原创 Joseph Howlett 2025-03-17 19:37 上海
纽约大学的王虹与不列颠哥伦比亚大学的Joshua Zahl成功证明三维情形下的挂谷猜想,为一系列相关难题的解决带来了曙光。

如果让一根针在三维空间中旋转,遍历所有方向,其扫过区域的最小体积是多少?挂谷猜想看似形式简单,却已经困扰了数学家们长达半个世纪之久。如今,纽约大学的王虹与不列颠哥伦比亚大学的Joshua Zahl成功证明三维情形下的挂谷猜想,为一系列相关难题的解决带来了曙光。
研究领域:挂谷猜想、闵可夫斯基维数、豪斯多夫维数、调和分析、颗粒性特征、傅里叶变换、高维几何
如果让一根针在三维空间中旋转,遍历所有方向,其扫过区域的最小体积是多少?丨DVDP for Quanta Magazine
想象一只平放在桌面上的铅笔,尝试旋转它使其指向过所有方向,但尽可能减少扫过的面积。
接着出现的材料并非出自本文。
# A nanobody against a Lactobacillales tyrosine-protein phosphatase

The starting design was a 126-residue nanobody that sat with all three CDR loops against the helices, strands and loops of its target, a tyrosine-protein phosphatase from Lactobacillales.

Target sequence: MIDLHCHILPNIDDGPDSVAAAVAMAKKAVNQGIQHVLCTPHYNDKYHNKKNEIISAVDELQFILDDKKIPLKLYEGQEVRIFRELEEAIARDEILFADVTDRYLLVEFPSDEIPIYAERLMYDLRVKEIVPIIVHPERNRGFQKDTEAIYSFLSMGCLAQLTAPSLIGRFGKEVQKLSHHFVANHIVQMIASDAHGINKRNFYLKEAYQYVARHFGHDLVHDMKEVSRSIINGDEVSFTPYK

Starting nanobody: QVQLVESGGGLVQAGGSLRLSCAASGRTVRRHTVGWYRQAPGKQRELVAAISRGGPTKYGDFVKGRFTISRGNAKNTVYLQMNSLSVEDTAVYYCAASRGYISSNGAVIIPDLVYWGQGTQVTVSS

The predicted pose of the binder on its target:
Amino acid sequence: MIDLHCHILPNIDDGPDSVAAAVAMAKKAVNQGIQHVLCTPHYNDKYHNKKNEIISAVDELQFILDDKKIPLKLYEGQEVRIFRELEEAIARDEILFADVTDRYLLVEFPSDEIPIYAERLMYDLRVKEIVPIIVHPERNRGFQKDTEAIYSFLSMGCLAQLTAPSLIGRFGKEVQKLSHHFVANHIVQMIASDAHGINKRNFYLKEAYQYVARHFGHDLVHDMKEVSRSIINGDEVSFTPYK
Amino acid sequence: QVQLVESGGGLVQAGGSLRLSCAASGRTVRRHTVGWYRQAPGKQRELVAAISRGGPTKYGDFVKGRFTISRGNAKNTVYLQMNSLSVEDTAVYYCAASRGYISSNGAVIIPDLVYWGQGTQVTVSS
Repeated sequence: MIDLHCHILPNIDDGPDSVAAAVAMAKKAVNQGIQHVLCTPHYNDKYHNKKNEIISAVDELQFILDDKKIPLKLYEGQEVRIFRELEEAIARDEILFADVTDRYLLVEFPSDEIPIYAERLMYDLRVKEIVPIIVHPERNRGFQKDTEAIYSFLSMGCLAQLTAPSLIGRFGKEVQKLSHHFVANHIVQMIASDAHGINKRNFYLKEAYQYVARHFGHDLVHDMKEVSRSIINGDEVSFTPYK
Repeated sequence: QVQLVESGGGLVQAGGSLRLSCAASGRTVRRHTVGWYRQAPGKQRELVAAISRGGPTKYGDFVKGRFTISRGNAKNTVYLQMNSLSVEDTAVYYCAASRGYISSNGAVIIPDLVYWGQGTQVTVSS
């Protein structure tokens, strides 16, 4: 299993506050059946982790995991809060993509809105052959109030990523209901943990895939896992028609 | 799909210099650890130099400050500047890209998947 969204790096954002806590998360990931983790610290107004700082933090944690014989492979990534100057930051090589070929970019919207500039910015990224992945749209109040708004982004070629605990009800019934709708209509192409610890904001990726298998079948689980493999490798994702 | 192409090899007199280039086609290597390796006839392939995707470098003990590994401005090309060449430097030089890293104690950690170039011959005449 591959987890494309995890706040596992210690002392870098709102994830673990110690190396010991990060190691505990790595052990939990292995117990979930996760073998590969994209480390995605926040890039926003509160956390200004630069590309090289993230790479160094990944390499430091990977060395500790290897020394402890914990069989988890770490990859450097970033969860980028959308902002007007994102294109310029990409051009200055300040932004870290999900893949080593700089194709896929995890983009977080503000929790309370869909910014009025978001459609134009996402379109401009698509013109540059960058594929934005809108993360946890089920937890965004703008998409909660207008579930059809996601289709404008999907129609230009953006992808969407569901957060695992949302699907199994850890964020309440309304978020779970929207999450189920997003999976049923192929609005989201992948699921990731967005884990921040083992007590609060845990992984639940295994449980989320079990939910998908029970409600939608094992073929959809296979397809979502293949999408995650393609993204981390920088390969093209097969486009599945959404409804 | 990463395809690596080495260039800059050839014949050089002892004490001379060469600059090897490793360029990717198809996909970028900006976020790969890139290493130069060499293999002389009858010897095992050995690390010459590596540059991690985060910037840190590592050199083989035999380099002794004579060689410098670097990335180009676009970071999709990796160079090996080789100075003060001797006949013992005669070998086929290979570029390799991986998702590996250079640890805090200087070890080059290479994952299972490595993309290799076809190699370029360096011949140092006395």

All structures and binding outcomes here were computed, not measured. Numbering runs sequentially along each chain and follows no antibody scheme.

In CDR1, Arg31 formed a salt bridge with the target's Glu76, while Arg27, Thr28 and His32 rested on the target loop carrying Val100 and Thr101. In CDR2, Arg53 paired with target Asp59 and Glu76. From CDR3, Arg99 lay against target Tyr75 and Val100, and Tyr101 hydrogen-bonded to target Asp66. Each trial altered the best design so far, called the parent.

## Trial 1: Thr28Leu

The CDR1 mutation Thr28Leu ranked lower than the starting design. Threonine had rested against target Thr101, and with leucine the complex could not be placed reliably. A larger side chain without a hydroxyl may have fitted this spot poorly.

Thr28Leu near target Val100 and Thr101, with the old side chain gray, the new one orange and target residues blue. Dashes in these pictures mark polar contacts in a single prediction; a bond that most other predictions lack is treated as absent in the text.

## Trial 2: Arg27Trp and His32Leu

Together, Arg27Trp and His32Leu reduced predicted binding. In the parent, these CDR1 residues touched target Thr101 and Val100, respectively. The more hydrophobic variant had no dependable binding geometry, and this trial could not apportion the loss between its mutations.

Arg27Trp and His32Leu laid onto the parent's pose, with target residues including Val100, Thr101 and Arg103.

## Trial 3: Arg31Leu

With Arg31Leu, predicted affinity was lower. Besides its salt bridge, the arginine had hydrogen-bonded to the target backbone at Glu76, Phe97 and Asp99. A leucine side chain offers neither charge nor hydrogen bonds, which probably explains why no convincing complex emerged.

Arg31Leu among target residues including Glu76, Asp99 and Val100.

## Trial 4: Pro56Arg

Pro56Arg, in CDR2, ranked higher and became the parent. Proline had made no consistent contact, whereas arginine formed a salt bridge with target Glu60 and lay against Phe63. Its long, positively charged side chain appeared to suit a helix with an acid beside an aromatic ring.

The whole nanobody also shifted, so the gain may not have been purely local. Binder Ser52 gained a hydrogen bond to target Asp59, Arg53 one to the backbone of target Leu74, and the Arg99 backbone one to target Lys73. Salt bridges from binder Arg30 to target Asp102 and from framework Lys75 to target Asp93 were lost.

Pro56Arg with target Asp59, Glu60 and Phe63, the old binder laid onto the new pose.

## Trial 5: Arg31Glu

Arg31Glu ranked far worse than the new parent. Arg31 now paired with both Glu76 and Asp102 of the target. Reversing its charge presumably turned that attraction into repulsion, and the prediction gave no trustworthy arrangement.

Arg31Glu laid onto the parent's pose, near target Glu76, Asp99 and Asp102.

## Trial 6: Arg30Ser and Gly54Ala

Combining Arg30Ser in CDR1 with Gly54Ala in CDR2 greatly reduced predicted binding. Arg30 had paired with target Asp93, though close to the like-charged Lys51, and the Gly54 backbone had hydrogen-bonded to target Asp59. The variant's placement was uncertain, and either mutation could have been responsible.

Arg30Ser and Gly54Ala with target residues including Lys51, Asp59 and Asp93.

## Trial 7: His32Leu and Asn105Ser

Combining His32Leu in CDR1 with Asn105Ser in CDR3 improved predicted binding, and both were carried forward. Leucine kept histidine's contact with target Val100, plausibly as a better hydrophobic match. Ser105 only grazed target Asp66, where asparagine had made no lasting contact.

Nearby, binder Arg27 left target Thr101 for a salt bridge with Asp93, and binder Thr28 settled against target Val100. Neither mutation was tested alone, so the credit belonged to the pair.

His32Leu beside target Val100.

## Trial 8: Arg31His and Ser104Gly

你可能会绕铅笔的中点旋转它,扫过的区域是一个圆。但如果能巧妙地旋转时移动铅笔,结果会更好。“这只是一个直线如何相交的问题,”爱丁堡大学的数学家乔纳森·希克曼(Jonathan Hickman)[1]表示,“但其中蕴含着极其丰富的内容——和其他诸多问题有着千丝万缕的广泛联系。”五十年来,数学家们一直在寻求三维情形下这一问题的最优解:将铅笔悬在空中,使其指向过所有方向,同时最小化划过区域的体积。这个看似简单的问题难倒了不少当代最杰出的数学家,始终是众多未解难题中的佼佼者。如今,这场长达五十年的探索似乎已接近尾声。纽约大学柯朗研究所的王虹(Hong Wang)[2]与不列颠哥伦比亚大学的约书亚·扎尔(Joshua Zahl)[3]在预印本平台Arxiv上发表论文《Volume estimates for unions of convex sets, and the Kakeya set conjecture in three dimensions》[4],成功证明了3维挂谷猜想——他们界定了这种运动模式的最小体积极限。“这个成果无需大肆宣扬,”莱斯大学数学家内茨·卡茨(Nets Katz)[5]评价道,“这可是百年一遇的数学突破啊!”
1917年,挂谷宗一(Sōichi Kakeya)提出了这个问题,但假设铅笔是无限细的。他找到了一种滑动无限细铅笔的方式,使得扫过的面积比凭直觉做圆周运动扫过的面积更小。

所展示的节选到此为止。